An audit of a hospital pharmacy’s drug accountability system uncovered a significant discrepancy rate with the anesthesia department of opioid and sedative use and emphasized the need for an electronic dispensing and auditing system.
Opioid and sedative use in the operating room at the University of Oklahoma Medical Center (UOMC), Oklahoma City, is reconciled by the Pharmacy Department, which historically has randomly selected one-tenth of anesthesia cases for review. The department’s recent quarterly reports showed a 2.95% incidence of cases in which drug discrepancies were noted.
At UOMC, anesthesiologists are given sealed envelopes from the Pharmacy Department with prescribed opioids and sedatives for their patients. In addition to entering drug information in the electronic medical record (EMR), the anesthesiologist is required to document on the envelope itself the amount of drug that has been received, administered, wasted or returned. Co-author Alberto de Armendi, MD, PhD, an anesthesiologist at the UOMC Children’s Hospital who is professor of anesthesiology and Robert W. and Elise B. Lykins Chair in Anesthesiology, University of Oklahoma Health Sciences Center, in Oklahoma City, told Anesthesiology News that this low-tech system has been in place since 2000.
To check the validity of the Pharmacy Department’s sampling method, a full audit was performed. Every EMR entry from UOMC’s Anesthesia Department and the associated notations on the envelopes from the Pharmacy Department were reviewed over a three-month period.
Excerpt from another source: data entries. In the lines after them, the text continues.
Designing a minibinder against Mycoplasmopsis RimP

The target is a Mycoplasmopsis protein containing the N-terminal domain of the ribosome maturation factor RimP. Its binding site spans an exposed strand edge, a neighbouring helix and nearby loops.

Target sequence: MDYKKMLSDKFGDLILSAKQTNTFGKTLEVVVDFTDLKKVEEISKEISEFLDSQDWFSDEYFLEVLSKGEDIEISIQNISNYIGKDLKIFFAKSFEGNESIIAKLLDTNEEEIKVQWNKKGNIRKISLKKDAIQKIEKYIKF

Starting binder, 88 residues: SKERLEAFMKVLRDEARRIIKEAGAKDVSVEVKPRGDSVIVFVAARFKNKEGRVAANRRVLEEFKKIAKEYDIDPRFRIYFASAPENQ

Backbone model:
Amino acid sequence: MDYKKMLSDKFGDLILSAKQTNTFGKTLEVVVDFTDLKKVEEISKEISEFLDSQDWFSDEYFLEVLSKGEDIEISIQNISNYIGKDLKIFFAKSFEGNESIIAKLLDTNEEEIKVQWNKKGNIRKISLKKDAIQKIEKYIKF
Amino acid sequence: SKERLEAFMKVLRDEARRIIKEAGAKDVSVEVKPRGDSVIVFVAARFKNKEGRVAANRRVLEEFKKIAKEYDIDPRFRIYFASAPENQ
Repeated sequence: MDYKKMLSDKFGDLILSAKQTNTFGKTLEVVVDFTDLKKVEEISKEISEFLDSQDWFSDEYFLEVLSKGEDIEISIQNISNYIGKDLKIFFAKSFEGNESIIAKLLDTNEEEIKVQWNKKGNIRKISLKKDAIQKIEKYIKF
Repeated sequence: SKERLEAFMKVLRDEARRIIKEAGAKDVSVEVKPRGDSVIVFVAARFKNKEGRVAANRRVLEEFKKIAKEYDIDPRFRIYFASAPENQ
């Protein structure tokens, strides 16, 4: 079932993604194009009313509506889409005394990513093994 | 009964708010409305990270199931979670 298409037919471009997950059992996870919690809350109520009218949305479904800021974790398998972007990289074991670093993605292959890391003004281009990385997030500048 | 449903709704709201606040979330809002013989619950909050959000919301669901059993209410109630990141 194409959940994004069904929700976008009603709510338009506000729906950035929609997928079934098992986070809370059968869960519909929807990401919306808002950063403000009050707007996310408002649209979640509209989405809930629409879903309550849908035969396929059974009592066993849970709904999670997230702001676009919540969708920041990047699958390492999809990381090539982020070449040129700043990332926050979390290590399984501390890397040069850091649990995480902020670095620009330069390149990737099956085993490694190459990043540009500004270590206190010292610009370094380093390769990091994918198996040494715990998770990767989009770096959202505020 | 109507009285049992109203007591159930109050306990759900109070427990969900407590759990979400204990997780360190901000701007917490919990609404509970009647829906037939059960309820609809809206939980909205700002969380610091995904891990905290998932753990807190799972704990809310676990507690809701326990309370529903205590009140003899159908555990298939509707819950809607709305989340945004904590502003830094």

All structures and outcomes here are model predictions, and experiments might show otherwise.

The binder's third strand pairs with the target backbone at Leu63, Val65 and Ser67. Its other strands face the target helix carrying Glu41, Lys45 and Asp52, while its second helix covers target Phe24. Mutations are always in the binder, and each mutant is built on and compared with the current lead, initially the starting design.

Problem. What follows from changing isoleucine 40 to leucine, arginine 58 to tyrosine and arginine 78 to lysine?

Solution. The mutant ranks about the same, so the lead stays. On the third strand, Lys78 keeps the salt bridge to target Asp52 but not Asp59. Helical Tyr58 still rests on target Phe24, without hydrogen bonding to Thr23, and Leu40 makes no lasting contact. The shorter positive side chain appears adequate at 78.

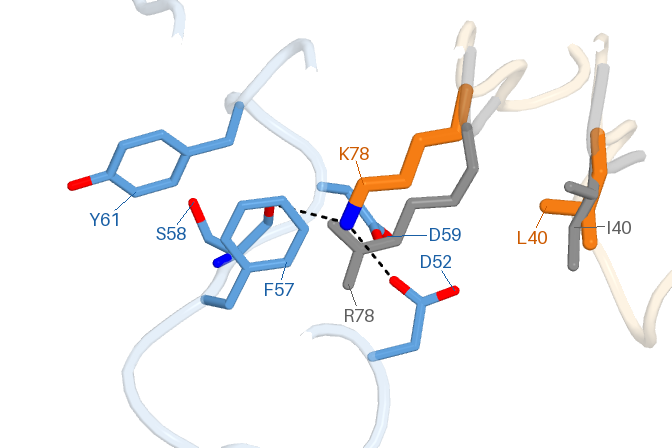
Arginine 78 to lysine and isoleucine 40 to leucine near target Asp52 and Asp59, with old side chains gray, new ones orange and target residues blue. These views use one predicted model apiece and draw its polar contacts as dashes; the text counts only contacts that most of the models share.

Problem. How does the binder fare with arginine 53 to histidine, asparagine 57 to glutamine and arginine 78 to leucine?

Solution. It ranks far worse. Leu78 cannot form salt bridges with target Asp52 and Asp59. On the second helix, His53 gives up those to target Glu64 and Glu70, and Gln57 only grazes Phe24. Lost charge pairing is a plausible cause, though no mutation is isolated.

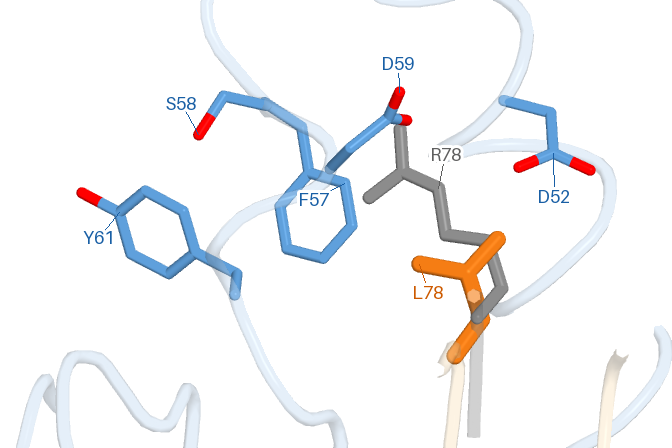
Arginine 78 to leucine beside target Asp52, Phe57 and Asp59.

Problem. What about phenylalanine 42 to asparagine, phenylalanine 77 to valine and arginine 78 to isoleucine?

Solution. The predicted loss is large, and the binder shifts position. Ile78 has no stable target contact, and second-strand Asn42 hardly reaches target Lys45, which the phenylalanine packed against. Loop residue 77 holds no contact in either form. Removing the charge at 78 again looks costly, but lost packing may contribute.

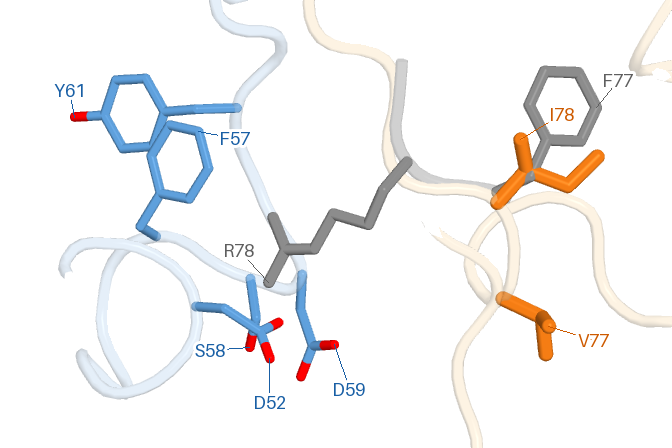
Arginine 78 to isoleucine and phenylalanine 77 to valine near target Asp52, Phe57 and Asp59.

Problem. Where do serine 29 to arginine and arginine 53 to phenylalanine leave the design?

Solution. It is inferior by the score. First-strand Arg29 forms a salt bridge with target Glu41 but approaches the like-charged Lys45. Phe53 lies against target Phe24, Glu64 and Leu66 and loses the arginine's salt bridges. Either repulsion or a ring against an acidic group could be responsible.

In all, there were 2,870 audits, with a discrepancy rate between pharmacy and provider records of 28.3%—significantly greater than the 2.95% rate found earlier through the pharmacy’s sampling method. Propofol proved to have the highest discrepancy rate (Table).
Table. Full-Audit Discrepancy Rates
Controlled Substance Discrepancy Rate, %
Dr. de Armendi noted that the full audit looked for all discrepancies. “Some of the discrepancies were inconsequential—names missing, placing two patient names in one yellow slip, unreadable drugs and dosages, etc.,” Dr. de Armendi told Anesthesiology News. Overall, however, these errors did not represent a large percentage. “I would guess less than 5%. Most of the discrepancies were differences in medications taken out and medications not accounted for in the EMR as having been administered. Because all the drugs studied were controlled substances, they were considered serious errors or discrepancies. Therefore, all of the other 95% [of errors] were serious.”
There was no attempt at qualitative analysis, Dr. de Armendi said. Still, about two-thirds of discrepancies were found to have occurred when more drug than the amount indicated in the record was administered, and most of these cases involved propofol.
Why propofol? The researchers discussed this among themselves, with varying theories. Administration of propofol in a pump might increase the discrepancy rate, they surmised, but other drugs also were administered by pump and did not show as high an error rate. They also realized that Anesthesia Department personnel were not generally taking out more propofol from anesthesia systems—they were ordering it correctly, from the Pharmacy Department. “We finally concluded that the only reasonable answer is that propofol is administered to practically every patient, thereby influencing the higher chances of error,” Dr. de Armendi said, adding, “not all patients get the same opioid or any of the other medications. Some patients get morphine, others are administered Dilaudid [hydroxymorphone], while others respond better to fentanyl.”
The audit “found a worrisome lack of accuracy between the patient record and the controlled substance pharmacy envelope.” The investigators concluded, “Alternative dispensing and auditing systems ideally should include only electronic systems to better reconcile daily drug administration and distribution of opioid and sedation medication.” Dr. de Armendi added, “We will be using Pyxis [CareFusion] anesthesia systems—one in each operating room—starting some time in the first half of 2015.”